### Task:
Using the data below, transcribe exactly everything from the line that contains "Numbering runs sequentially" down to the line that contains "M54F and K53R". Include both of those lines and none of the pictures.

### Working data:
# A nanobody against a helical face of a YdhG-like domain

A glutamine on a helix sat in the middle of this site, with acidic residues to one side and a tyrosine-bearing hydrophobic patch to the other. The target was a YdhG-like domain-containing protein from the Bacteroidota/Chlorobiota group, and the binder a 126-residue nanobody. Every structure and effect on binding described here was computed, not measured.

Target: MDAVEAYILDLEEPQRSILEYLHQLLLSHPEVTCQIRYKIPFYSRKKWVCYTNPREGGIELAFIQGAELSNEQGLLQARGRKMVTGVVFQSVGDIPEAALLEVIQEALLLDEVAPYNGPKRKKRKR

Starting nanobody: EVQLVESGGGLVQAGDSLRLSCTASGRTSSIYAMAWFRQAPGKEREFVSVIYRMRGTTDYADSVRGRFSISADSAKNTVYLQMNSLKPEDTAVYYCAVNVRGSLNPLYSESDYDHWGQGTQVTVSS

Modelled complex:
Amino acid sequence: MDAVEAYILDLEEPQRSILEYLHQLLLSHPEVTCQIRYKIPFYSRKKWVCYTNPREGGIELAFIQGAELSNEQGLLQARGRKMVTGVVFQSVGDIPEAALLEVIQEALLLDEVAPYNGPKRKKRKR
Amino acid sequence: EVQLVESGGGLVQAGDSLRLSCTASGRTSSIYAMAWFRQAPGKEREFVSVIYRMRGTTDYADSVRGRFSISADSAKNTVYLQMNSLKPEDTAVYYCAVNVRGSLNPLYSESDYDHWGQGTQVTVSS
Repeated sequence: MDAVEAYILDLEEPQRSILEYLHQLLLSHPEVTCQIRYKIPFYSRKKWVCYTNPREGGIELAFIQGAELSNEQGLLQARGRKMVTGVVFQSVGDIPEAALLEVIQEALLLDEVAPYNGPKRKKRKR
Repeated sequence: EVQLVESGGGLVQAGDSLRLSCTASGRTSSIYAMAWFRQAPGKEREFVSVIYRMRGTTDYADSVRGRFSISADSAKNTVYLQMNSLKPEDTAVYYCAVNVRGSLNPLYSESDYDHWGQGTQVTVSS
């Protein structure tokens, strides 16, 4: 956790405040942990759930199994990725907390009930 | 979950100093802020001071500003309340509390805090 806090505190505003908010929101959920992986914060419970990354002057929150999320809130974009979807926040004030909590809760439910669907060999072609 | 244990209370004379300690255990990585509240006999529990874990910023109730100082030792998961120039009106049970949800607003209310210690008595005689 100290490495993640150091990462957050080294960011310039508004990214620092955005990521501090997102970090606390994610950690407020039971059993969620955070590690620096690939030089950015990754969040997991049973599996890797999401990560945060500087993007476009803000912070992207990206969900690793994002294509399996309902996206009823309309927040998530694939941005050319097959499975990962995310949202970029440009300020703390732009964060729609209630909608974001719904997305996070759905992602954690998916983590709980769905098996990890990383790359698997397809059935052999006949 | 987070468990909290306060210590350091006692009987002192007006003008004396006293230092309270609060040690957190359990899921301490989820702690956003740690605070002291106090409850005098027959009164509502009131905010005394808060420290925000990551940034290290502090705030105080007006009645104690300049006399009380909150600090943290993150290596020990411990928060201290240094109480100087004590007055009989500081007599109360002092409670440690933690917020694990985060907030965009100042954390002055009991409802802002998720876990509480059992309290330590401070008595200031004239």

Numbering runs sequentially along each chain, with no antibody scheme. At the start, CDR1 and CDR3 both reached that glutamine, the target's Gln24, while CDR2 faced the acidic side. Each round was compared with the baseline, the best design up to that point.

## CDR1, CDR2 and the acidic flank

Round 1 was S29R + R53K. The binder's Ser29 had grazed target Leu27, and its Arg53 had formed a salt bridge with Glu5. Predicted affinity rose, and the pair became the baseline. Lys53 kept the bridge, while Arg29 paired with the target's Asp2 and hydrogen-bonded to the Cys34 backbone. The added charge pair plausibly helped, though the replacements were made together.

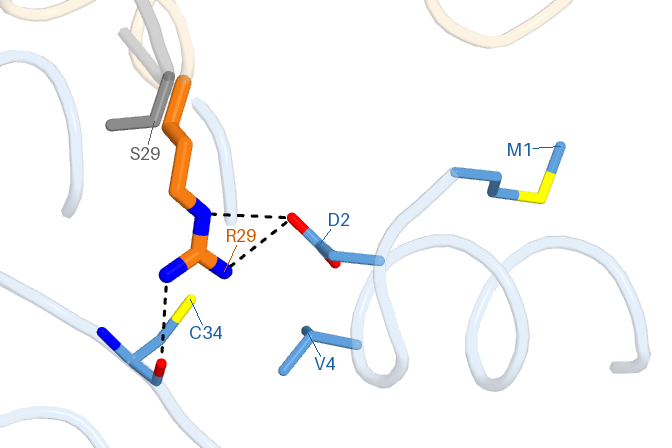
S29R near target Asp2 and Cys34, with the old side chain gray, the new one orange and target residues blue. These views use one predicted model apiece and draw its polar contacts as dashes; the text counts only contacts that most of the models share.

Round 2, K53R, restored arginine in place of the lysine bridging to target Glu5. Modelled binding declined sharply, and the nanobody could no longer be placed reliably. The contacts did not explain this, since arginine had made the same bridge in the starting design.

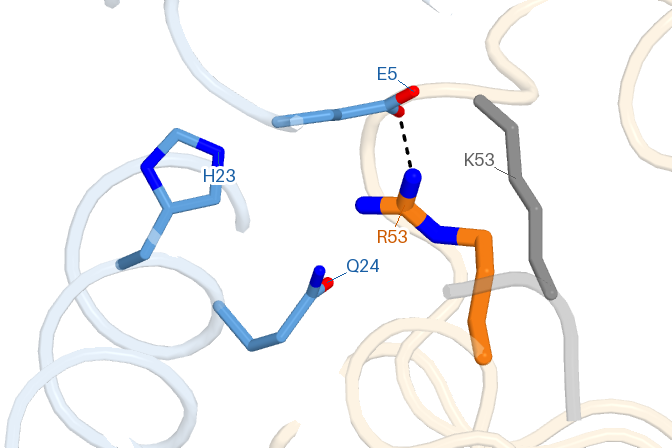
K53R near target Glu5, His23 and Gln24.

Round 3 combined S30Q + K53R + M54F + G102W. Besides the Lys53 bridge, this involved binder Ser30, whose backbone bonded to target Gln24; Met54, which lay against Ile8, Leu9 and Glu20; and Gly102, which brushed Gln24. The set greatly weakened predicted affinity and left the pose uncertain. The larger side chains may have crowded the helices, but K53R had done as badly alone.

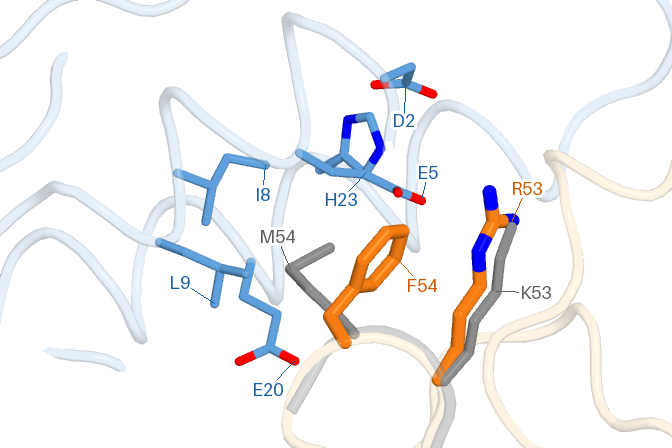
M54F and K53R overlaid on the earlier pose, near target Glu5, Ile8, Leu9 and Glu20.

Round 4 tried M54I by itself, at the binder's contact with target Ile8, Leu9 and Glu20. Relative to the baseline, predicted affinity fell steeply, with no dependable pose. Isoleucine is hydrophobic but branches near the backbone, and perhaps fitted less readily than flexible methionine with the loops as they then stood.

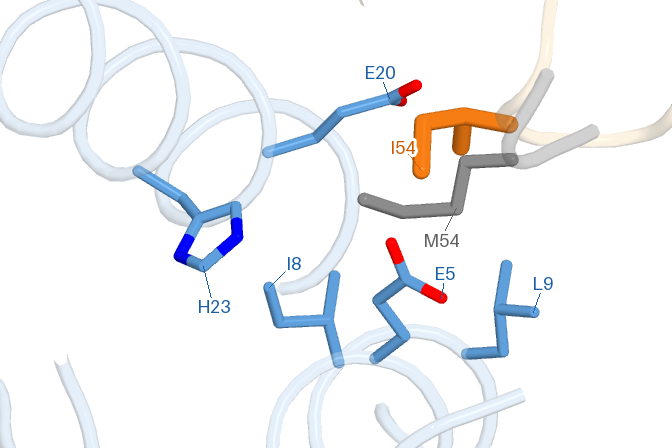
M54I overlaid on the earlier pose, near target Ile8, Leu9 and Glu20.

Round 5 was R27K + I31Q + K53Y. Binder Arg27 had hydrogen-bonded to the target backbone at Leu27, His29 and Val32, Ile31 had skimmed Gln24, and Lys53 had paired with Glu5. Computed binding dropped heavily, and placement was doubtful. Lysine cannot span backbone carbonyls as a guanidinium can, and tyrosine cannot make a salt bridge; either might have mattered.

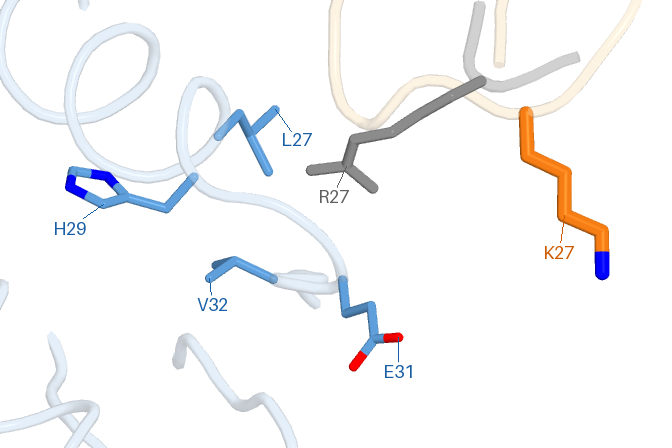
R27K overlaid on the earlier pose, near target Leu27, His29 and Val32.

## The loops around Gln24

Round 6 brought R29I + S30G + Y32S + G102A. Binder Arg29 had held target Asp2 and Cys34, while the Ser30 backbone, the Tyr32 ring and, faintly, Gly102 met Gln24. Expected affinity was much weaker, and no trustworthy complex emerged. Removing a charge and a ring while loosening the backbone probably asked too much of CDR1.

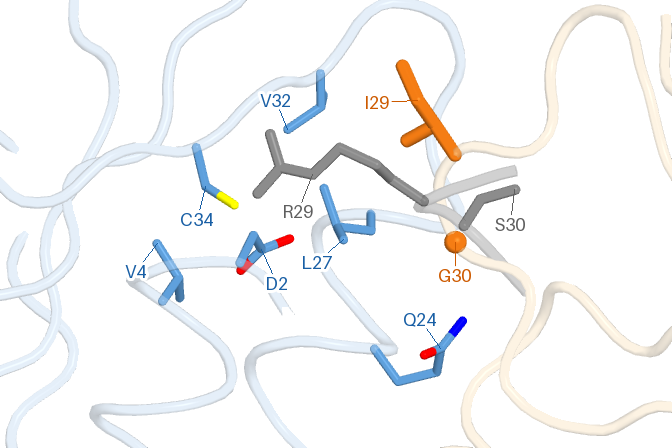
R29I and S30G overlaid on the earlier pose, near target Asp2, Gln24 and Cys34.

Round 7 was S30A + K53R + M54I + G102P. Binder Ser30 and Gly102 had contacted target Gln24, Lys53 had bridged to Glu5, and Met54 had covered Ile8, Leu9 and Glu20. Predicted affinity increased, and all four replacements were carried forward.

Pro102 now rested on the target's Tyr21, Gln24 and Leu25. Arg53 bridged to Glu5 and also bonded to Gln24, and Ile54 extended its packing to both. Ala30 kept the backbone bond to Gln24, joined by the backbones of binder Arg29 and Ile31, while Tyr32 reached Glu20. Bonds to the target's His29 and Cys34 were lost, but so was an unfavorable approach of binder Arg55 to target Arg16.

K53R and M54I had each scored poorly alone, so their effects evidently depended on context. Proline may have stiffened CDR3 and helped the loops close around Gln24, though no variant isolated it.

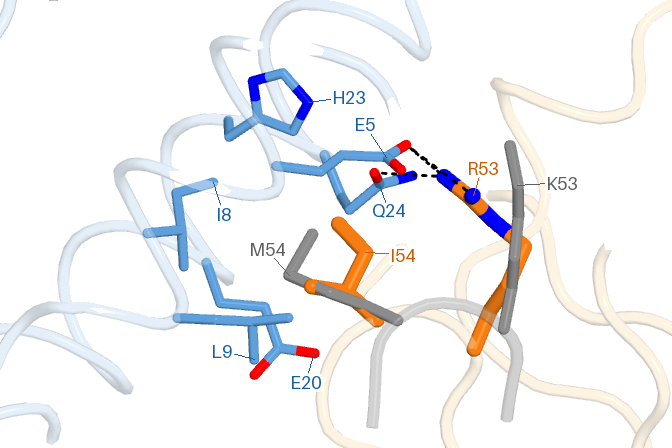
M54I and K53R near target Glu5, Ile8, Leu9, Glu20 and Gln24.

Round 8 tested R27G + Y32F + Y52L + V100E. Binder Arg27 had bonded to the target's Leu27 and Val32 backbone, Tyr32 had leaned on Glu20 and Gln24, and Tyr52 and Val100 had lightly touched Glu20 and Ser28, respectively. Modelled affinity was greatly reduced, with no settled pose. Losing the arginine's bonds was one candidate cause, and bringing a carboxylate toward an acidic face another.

### Reply:
Numbering runs sequentially along each chain, with no antibody scheme. At the start, CDR1 and CDR3 both reached that glutamine, the target's Gln24, while CDR2 faced the acidic side. Each round was compared with the baseline, the best design up to that point.

## CDR1, CDR2 and the acidic flank

Round 1 was S29R + R53K. The binder's Ser29 had grazed target Leu27, and its Arg53 had formed a salt bridge with Glu5. Predicted affinity rose, and the pair became the baseline. Lys53 kept the bridge, while Arg29 paired with the target's Asp2 and hydrogen-bonded to the Cys34 backbone. The added charge pair plausibly helped, though the replacements were made together.

S29R near target Asp2 and Cys34, with the old side chain gray, the new one orange and target residues blue. These views use one predicted model apiece and draw its polar contacts as dashes; the text counts only contacts that most of the models share.

Round 2, K53R, restored arginine in place of the lysine bridging to target Glu5. Modelled binding declined sharply, and the nanobody could no longer be placed reliably. The contacts did not explain this, since arginine had made the same bridge in the starting design.

K53R near target Glu5, His23 and Gln24.

Round 3 combined S30Q + K53R + M54F + G102W. Besides the Lys53 bridge, this involved binder Ser30, whose backbone bonded to target Gln24; Met54, which lay against Ile8, Leu9 and Glu20; and Gly102, which brushed Gln24. The set greatly weakened predicted affinity and left the pose uncertain. The larger side chains may have crowded the helices, but K53R had done as badly alone.

M54F and K53R overlaid on the earlier pose, near target Glu5, Ile8, Leu9 and Glu20.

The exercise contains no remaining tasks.